Activity: Exact repetition of a range: find the line containing "Trial 1 makes" and the line containing "Trial 3 makes" in the material below, then repeat both and all lines between them, leaving pictures out.

[Supplied information Boundary: Start]

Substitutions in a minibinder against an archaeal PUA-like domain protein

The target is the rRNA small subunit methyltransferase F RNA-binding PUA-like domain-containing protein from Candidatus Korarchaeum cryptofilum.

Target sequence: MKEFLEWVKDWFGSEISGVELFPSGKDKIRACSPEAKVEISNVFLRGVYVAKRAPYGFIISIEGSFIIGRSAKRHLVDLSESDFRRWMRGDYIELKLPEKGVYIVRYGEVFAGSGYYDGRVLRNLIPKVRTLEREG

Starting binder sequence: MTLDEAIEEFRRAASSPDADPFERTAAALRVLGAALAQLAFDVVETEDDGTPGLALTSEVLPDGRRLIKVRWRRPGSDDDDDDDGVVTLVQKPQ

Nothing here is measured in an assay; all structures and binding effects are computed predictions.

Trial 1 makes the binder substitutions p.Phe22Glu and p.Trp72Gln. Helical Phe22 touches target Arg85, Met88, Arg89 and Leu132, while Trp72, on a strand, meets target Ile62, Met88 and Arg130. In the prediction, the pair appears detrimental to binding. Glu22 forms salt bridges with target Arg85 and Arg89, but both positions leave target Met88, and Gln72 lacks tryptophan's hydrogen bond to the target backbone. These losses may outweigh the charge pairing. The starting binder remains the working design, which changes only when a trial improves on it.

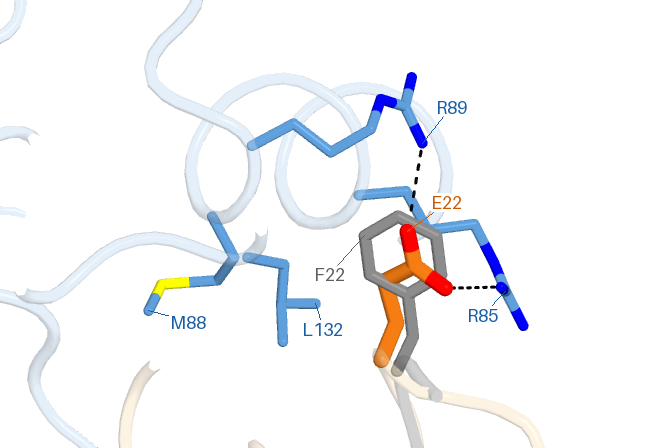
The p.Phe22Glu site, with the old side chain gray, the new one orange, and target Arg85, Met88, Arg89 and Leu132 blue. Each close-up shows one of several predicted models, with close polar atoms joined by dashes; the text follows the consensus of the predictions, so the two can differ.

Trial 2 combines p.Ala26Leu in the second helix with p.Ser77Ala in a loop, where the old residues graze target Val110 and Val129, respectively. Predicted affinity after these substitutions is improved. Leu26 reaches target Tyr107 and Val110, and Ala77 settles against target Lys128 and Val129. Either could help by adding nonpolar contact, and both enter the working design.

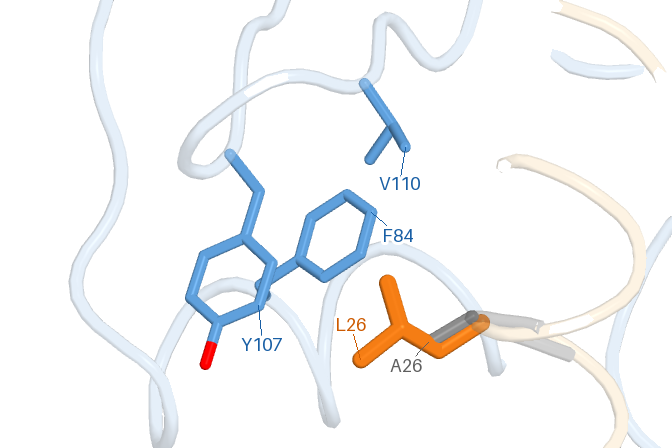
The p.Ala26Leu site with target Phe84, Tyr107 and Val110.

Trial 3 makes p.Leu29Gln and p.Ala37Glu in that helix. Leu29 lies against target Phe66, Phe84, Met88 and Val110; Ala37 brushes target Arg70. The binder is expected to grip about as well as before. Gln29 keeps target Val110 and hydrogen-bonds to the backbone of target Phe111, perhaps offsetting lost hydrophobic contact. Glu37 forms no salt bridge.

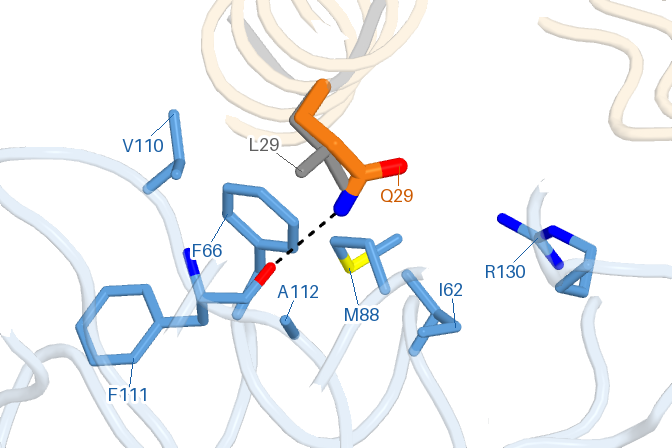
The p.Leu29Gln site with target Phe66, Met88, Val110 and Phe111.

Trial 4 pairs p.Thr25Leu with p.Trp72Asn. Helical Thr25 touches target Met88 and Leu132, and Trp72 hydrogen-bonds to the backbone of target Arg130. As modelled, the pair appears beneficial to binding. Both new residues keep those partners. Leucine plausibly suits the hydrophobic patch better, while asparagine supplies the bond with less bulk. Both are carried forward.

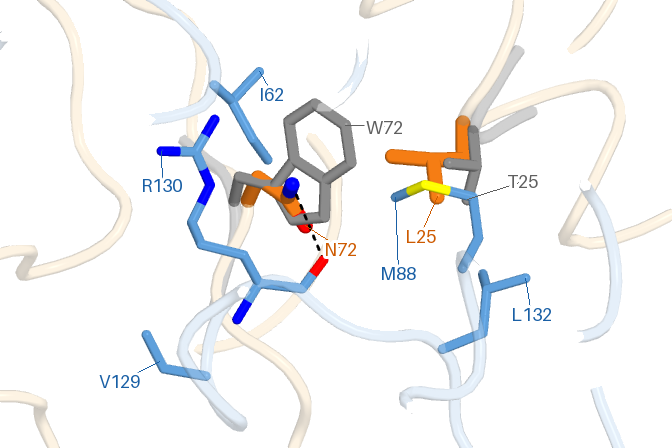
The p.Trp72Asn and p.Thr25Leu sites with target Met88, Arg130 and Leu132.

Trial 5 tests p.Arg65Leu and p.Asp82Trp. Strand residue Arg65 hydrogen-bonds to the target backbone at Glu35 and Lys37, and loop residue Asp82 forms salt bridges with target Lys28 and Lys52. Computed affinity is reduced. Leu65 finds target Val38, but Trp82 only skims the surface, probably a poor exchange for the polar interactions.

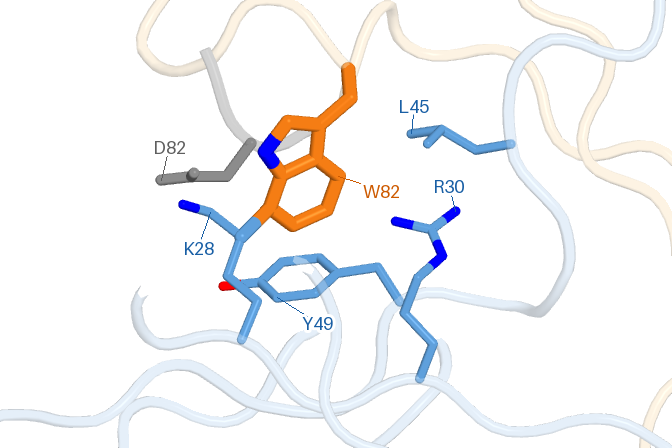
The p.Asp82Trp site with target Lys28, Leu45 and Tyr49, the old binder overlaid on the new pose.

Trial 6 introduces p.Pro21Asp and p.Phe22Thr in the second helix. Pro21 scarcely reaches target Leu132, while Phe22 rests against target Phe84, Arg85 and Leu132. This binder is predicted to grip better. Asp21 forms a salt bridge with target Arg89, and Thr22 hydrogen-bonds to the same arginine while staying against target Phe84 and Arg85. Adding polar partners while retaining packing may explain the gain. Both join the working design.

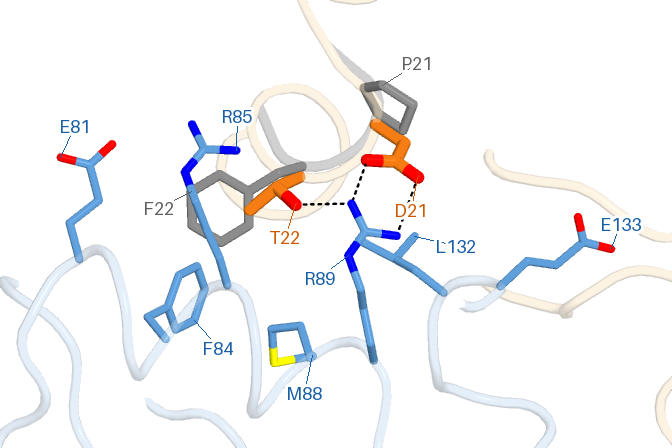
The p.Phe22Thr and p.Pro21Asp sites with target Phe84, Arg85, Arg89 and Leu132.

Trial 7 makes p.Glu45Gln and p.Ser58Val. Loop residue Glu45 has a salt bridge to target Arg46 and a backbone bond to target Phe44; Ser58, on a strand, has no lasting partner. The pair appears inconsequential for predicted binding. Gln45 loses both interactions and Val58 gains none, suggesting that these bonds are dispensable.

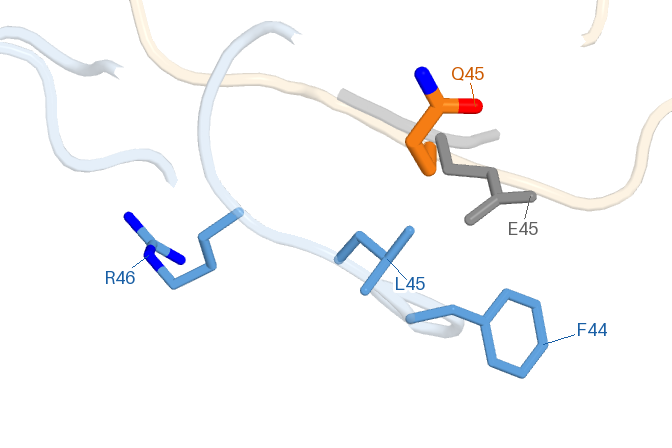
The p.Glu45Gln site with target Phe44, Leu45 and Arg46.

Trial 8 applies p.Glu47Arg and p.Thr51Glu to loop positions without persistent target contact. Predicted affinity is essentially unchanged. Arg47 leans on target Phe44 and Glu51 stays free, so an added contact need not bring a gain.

[Supplied information Boundary: End]

Reply to the exercise:
Trial 1 makes the binder substitutions p.Phe22Glu and p.Trp72Gln. Helical Phe22 touches target Arg85, Met88, Arg89 and Leu132, while Trp72, on a strand, meets target Ile62, Met88 and Arg130. In the prediction, the pair appears detrimental to binding. Glu22 forms salt bridges with target Arg85 and Arg89, but both positions leave target Met88, and Gln72 lacks tryptophan's hydrogen bond to the target backbone. These losses may outweigh the charge pairing. The starting binder remains the working design, which changes only when a trial improves on it.

The p.Phe22Glu site, with the old side chain gray, the new one orange, and target Arg85, Met88, Arg89 and Leu132 blue. Each close-up shows one of several predicted models, with close polar atoms joined by dashes; the text follows the consensus of the predictions, so the two can differ.

Trial 2 combines p.Ala26Leu in the second helix with p.Ser77Ala in a loop, where the old residues graze target Val110 and Val129, respectively. Predicted affinity after these substitutions is improved. Leu26 reaches target Tyr107 and Val110, and Ala77 settles against target Lys128 and Val129. Either could help by adding nonpolar contact, and both enter the working design.

The p.Ala26Leu site with target Phe84, Tyr107 and Val110.

Trial 3 makes p.Leu29Gln and p.Ala37Glu in that helix. Leu29 lies against target Phe66, Phe84, Met88 and Val110; Ala37 brushes target Arg70. The binder is expected to grip about as well as before. Gln29 keeps target Val110 and hydrogen-bonds to the backbone of target Phe111, perhaps offsetting lost hydrophobic contact. Glu37 forms no salt bridge.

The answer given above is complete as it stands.